A humanitarian worker, Gisele works for CAFOD, where she supports communities create sustainable ways of making a living. Despite many years living in West Africa this was her first trip to Sierra Leone, which she was visiting to train local staff.

As the name Sierra Leone - ‘Lion Mountains’ in Portuguese - suggests, the area around the capital Freetown is mountainous. The lush and green hills are peppered with homes, made way for by deforestation, and the heavy downpours that occur in the rainy season are not unexpected. What was not anticipated, however, was three times the usual seasonal rainfall. This made for conditions ripe for landslides, something Gisele could relate to from growing up in her native Brazil.

“Freetown is extremely hilly and I’m originally from Rio de Janeiro, which is also very undulating. In Rio you also have the slums on the hills and whenever there are rains like that, the same thing happens; there is loss of life and it’s the people in the slums that lose everything, because they are the most vulnerable.”

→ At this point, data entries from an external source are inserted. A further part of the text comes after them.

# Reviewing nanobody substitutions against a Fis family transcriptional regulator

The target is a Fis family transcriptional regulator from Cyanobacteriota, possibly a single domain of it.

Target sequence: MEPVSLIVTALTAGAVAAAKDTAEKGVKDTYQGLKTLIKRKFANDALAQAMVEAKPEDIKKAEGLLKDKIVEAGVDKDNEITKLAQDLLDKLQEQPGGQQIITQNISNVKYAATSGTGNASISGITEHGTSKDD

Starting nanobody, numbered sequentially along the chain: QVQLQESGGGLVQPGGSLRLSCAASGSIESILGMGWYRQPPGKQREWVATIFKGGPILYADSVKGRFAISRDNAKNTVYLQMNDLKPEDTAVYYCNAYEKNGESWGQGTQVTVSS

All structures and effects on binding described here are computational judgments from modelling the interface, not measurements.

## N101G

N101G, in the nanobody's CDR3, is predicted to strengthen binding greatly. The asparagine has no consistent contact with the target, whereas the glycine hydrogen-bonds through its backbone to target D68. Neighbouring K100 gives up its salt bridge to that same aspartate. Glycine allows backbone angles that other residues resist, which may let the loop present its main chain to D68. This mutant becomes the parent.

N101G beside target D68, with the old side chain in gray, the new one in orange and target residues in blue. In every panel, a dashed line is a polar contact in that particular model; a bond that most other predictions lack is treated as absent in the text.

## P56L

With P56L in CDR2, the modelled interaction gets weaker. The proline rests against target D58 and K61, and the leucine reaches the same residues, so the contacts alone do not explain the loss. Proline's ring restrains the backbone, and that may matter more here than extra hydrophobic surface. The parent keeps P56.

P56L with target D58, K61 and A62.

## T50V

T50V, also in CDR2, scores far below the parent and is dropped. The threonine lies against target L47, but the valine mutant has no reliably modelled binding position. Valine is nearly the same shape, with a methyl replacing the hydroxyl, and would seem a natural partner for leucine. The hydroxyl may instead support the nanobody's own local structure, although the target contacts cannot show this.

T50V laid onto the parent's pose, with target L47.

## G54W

The torrential downpours on Sunday night stood out to Gisele before she even knew about the landslide:

“I remember sleeping that night and the rain just pounded down, all night, water gushing past in the gullies that go down the hills. It was as if the Colorado River was next to my room. In the morning there was flooding and I had to ask someone to drive me to the office because, even though it was only a five minute walk, I wouldn’t have been able to get there otherwise.”

Different charities started co-ordinating their response very quickly after news of the landslide came through and soon the scale of the disaster, which has claimed at least 500 lives, became clear.

“Photographs of the aftermath kept coming in, horrendous photographs of bodies caked in mud. There was a lot of pain and you could see that people were shocked and saddened by the situation. In the office colleagues were nervous as they couldn’t tell who was or wasn’t affected by it.”

Gisele returned home to London a couple of days following the floods and the CAFOD team in Sierra Leone are now working as quickly as possible to support those effected. Working with local partners, CAFOD is distributing food and water to affected families and also helping prevent the spread of disease by providing health and sanitation support.

For Gisele, it is important that lessons are learnt from the disaster last week so that others do not have to suffer such loss:

“Events like this reinforce the importance of creating resilience through our work, so we can support communities in preparing for disasters, in responding to and in bouncing back from them, with a long-term development outlook. It’s critical.”